START AVAILABLE DATA

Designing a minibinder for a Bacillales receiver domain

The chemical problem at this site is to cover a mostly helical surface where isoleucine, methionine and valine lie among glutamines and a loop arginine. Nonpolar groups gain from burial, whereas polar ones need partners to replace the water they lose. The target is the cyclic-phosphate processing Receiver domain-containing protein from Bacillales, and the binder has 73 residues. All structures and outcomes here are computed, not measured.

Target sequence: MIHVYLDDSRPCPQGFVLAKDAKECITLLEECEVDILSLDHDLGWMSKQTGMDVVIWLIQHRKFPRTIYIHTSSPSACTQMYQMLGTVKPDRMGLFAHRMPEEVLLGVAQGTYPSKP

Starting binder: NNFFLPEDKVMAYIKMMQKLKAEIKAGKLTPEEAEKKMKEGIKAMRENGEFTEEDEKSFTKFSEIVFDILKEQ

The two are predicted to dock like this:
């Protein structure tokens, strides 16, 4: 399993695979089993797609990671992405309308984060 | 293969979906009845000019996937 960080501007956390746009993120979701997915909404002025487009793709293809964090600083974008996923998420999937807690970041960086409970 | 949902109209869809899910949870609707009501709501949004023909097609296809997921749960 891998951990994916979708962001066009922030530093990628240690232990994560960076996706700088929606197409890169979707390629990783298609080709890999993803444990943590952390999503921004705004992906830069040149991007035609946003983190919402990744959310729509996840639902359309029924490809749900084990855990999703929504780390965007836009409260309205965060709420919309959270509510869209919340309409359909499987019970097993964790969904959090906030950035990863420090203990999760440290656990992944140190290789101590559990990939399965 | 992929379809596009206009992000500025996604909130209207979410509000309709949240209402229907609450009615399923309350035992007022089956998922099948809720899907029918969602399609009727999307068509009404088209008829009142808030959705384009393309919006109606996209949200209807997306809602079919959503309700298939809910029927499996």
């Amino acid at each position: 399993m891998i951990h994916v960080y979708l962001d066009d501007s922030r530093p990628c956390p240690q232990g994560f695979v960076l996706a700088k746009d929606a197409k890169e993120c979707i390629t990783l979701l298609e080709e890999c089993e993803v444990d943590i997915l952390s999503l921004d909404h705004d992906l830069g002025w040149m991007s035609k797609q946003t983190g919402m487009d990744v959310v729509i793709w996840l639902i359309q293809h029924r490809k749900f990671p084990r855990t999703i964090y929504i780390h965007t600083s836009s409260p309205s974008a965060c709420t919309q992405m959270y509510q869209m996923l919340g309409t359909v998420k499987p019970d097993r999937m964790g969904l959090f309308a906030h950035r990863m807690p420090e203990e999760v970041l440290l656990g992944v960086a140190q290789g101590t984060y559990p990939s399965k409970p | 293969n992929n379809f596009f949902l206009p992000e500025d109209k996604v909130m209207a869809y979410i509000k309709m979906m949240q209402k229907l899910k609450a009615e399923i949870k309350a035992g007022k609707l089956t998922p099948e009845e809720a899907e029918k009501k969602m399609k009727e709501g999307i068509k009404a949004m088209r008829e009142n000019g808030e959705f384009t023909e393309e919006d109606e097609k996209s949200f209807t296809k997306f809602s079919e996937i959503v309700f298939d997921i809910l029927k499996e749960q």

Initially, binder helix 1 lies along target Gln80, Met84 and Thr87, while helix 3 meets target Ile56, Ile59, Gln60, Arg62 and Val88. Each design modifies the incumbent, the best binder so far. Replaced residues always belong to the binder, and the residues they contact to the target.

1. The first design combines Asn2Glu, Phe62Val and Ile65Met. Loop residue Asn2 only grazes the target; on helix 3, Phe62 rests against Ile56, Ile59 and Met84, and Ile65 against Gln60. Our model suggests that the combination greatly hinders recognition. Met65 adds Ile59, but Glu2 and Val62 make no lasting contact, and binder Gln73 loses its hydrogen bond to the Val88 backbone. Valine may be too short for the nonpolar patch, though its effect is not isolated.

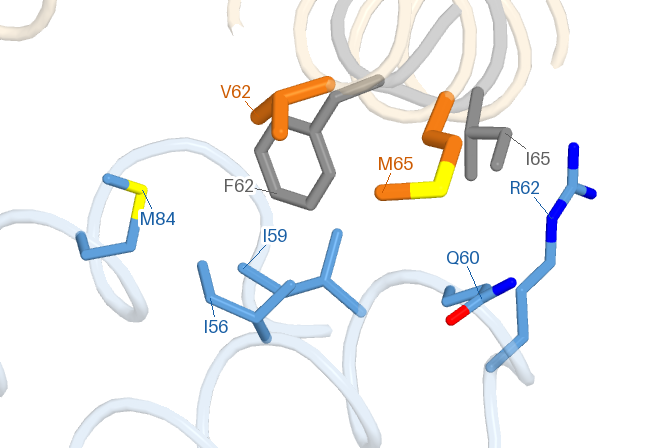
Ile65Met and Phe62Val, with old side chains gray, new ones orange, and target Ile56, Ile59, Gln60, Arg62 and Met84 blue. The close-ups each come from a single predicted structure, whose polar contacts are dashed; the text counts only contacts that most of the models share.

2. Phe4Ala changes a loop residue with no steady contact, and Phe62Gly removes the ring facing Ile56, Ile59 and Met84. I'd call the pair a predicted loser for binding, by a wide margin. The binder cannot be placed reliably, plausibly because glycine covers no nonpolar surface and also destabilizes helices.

END AVAILABLE DATA

* EXERCISE INSTRUCTIONS *
Write out each record exactly as shown, but not its pictures.

* SOLVED EXERCISE *
Designing a minibinder for a Bacillales receiver domain

The chemical problem at this site is to cover a mostly helical surface where isoleucine, methionine and valine lie among glutamines and a loop arginine. Nonpolar groups gain from burial, whereas polar ones need partners to replace the water they lose. The target is the cyclic-phosphate processing Receiver domain-containing protein from Bacillales, and the binder has 73 residues. All structures and outcomes here are computed, not measured.

Target sequence: MIHVYLDDSRPCPQGFVLAKDAKECITLLEECEVDILSLDHDLGWMSKQTGMDVVIWLIQHRKFPRTIYIHTSSPSACTQMYQMLGTVKPDRMGLFAHRMPEEVLLGVAQGTYPSKP

Starting binder: NNFFLPEDKVMAYIKMMQKLKAEIKAGKLTPEEAEKKMKEGIKAMRENGEFTEEDEKSFTKFSEIVFDILKEQ

The two are predicted to dock like this:
């Protein structure tokens, strides 16, 4: 399993695979089993797609990671992405309308984060 | 293969979906009845000019996937 960080501007956390746009993120979701997915909404002025487009793709293809964090600083974008996923998420999937807690970041960086409970 | 949902109209869809899910949870609707009501709501949004023909097609296809997921749960 891998951990994916979708962001066009922030530093990628240690232990994560960076996706700088929606197409890169979707390629990783298609080709890999993803444990943590952390999503921004705004992906830069040149991007035609946003983190919402990744959310729509996840639902359309029924490809749900084990855990999703929504780390965007836009409260309205965060709420919309959270509510869209919340309409359909499987019970097993964790969904959090906030950035990863420090203990999760440290656990992944140190290789101590559990990939399965 | 992929379809596009206009992000500025996604909130209207979410509000309709949240209402229907609450009615399923309350035992007022089956998922099948809720899907029918969602399609009727999307068509009404088209008829009142808030959705384009393309919006109606996209949200209807997306809602079919959503309700298939809910029927499996």
């Amino acid at each position: 399993m891998i951990h994916v960080y979708l962001d066009d501007s922030r530093p990628c956390p240690q232990g994560f695979v960076l996706a700088k746009d929606a197409k890169e993120c979707i390629t990783l979701l298609e080709e890999c089993e993803v444990d943590i997915l952390s999503l921004d909404h705004d992906l830069g002025w040149m991007s035609k797609q946003t983190g919402m487009d990744v959310v729509i793709w996840l639902i359309q293809h029924r490809k749900f990671p084990r855990t999703i964090y929504i780390h965007t600083s836009s409260p309205s974008a965060c709420t919309q992405m959270y509510q869209m996923l919340g309409t359909v998420k499987p019970d097993r999937m964790g969904l959090f309308a906030h950035r990863m807690p420090e203990e999760v970041l440290l656990g992944v960086a140190q290789g101590t984060y559990p990939s399965k409970p | 293969n992929n379809f596009f949902l206009p992000e500025d109209k996604v909130m209207a869809y979410i509000k309709m979906m949240q209402k229907l899910k609450a009615e399923i949870k309350a035992g007022k609707l089956t998922p099948e009845e809720a899907e029918k009501k969602m399609k009727e709501g999307i068509k009404a949004m088209r008829e009142n000019g808030e959705f384009t023909e393309e919006d109606e097609k996209s949200f209807t296809k997306f809602s079919e996937i959503v309700f298939d997921i809910l029927k499996e749960q």

Initially, binder helix 1 lies along target Gln80, Met84 and Thr87, while helix 3 meets target Ile56, Ile59, Gln60, Arg62 and Val88. Each design modifies the incumbent, the best binder so far. Replaced residues always belong to the binder, and the residues they contact to the target.

1. The first design combines Asn2Glu, Phe62Val and Ile65Met. Loop residue Asn2 only grazes the target; on helix 3, Phe62 rests against Ile56, Ile59 and Met84, and Ile65 against Gln60. Our model suggests that the combination greatly hinders recognition. Met65 adds Ile59, but Glu2 and Val62 make no lasting contact, and binder Gln73 loses its hydrogen bond to the Val88 backbone. Valine may be too short for the nonpolar patch, though its effect is not isolated.

Ile65Met and Phe62Val, with old side chains gray, new ones orange, and target Ile56, Ile59, Gln60, Arg62 and Met84 blue. The close-ups each come from a single predicted structure, whose polar contacts are dashed; the text counts only contacts that most of the models share.

2. Phe4Ala changes a loop residue with no steady contact, and Phe62Gly removes the ring facing Ile56, Ile59 and Met84. I'd call the pair a predicted loser for binding, by a wide margin. The binder cannot be placed reliably, plausibly because glycine covers no nonpolar surface and also destabilizes helices.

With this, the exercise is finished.